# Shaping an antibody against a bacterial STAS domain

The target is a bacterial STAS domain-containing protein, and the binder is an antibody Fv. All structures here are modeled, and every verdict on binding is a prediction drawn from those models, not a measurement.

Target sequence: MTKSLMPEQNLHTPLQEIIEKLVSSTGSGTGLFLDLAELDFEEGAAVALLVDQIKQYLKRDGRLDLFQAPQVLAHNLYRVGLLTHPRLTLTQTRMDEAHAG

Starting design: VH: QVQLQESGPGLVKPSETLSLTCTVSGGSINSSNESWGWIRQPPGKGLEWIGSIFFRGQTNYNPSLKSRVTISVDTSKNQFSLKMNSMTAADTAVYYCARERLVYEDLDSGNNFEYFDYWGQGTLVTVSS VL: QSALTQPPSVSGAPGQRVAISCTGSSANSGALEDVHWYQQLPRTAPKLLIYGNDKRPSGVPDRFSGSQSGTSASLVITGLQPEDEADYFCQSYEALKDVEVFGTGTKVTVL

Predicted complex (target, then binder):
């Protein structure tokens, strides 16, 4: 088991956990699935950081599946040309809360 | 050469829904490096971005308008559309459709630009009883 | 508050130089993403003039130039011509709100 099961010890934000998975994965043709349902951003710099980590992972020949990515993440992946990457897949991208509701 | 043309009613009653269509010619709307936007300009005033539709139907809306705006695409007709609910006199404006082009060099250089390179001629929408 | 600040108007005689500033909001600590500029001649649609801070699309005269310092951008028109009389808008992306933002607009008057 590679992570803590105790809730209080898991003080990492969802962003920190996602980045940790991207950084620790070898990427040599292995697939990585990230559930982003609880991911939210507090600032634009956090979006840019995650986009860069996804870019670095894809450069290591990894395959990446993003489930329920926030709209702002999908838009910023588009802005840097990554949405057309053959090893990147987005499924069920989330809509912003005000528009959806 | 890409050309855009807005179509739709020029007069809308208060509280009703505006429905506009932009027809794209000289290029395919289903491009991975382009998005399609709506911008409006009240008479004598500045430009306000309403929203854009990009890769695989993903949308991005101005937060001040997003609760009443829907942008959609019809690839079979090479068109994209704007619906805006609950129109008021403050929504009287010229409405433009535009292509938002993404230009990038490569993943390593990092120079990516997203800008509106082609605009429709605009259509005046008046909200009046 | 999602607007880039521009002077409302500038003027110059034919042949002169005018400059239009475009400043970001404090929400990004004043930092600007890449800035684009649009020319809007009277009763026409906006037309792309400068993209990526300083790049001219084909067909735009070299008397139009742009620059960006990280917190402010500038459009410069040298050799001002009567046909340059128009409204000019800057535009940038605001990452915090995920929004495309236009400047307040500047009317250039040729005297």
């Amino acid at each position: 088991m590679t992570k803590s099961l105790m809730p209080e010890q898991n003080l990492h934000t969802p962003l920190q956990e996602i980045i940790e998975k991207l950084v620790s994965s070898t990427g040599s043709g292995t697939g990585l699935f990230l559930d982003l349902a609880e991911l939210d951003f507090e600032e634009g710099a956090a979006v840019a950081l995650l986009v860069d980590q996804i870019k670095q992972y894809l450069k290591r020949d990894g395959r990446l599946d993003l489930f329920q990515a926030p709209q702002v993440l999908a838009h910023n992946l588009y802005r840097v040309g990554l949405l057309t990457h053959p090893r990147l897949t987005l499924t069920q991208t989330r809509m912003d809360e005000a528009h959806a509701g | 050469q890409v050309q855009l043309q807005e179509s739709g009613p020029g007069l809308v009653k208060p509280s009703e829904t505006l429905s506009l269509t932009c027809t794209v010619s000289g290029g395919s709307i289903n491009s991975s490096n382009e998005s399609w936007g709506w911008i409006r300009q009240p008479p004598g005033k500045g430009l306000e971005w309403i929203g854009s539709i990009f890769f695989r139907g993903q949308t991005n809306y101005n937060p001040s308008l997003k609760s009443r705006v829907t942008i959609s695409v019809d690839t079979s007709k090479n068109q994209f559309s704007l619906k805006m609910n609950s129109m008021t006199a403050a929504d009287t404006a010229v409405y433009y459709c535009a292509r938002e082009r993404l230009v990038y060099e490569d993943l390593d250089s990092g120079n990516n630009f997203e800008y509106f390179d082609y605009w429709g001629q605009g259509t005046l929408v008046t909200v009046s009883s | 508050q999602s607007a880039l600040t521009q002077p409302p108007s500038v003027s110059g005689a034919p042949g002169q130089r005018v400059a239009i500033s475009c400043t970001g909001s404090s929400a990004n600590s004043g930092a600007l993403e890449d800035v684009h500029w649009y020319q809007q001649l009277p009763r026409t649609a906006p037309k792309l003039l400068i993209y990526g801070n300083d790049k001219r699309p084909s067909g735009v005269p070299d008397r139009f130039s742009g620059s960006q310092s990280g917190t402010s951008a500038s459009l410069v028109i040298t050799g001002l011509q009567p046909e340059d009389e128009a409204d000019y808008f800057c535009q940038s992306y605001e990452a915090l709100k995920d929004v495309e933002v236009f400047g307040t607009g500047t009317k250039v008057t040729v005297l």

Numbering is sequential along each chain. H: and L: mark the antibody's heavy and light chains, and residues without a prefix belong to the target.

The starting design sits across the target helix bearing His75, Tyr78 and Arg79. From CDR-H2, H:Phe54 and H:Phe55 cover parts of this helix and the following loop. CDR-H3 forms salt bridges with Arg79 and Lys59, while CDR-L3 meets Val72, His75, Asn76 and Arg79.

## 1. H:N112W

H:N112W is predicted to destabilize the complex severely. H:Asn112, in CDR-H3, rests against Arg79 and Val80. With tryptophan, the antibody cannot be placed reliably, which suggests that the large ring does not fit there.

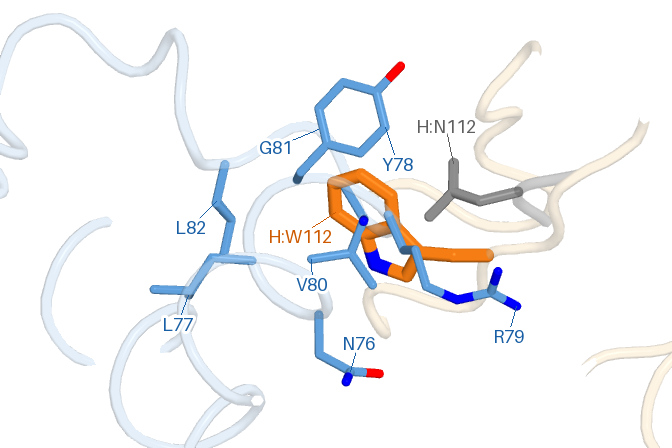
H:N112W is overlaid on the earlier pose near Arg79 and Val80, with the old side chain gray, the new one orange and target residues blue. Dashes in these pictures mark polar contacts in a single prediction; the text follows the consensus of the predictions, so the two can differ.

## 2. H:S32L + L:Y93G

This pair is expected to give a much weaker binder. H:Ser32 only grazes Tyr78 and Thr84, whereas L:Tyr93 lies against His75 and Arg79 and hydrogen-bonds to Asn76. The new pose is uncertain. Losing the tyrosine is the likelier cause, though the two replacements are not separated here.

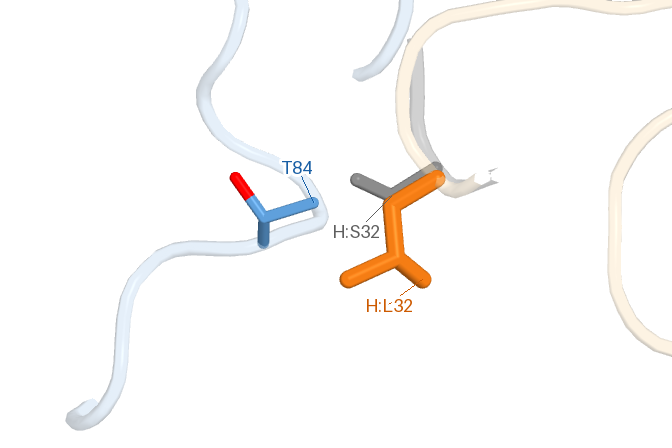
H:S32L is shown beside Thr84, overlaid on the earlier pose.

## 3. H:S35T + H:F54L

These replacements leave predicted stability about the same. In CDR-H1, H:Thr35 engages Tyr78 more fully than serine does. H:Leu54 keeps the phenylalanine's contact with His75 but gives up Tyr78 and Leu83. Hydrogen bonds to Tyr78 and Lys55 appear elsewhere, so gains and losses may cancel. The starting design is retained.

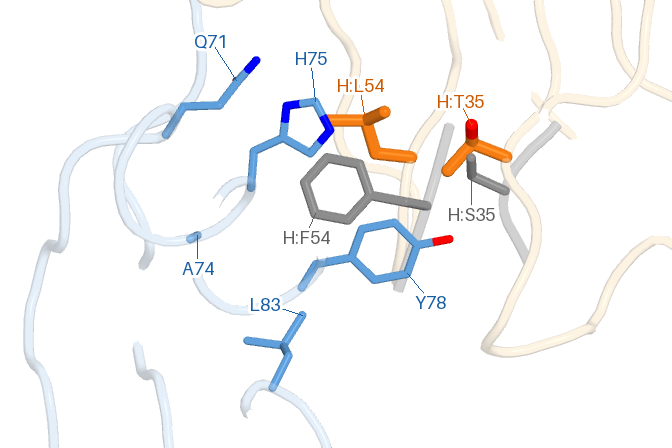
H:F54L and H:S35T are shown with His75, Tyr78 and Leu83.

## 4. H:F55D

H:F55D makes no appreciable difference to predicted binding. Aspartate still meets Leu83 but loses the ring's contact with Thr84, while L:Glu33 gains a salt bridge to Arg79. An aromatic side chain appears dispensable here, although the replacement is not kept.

--------------------------------

● **WORK ORDER**: Exactly the lines above, from the one containing "H:N112W is overlaid" down to the one containing "## 4. H:F55D", are to be repeated, including both ends. Pictures are not part of the copy.

● **SOLVED PROBLEM**:
H:N112W is overlaid on the earlier pose near Arg79 and Val80, with the old side chain gray, the new one orange and target residues blue. Dashes in these pictures mark polar contacts in a single prediction; the text follows the consensus of the predictions, so the two can differ.

## 2. H:S32L + L:Y93G

This pair is expected to give a much weaker binder. H:Ser32 only grazes Tyr78 and Thr84, whereas L:Tyr93 lies against His75 and Arg79 and hydrogen-bonds to Asn76. The new pose is uncertain. Losing the tyrosine is the likelier cause, though the two replacements are not separated here.

H:S32L is shown beside Thr84, overlaid on the earlier pose.

## 3. H:S35T + H:F54L

These replacements leave predicted stability about the same. In CDR-H1, H:Thr35 engages Tyr78 more fully than serine does. H:Leu54 keeps the phenylalanine's contact with His75 but gives up Tyr78 and Leu83. Hydrogen bonds to Tyr78 and Lys55 appear elsewhere, so gains and losses may cancel. The starting design is retained.

H:F54L and H:S35T are shown with His75, Tyr78 and Leu83.

## 4. H:F55D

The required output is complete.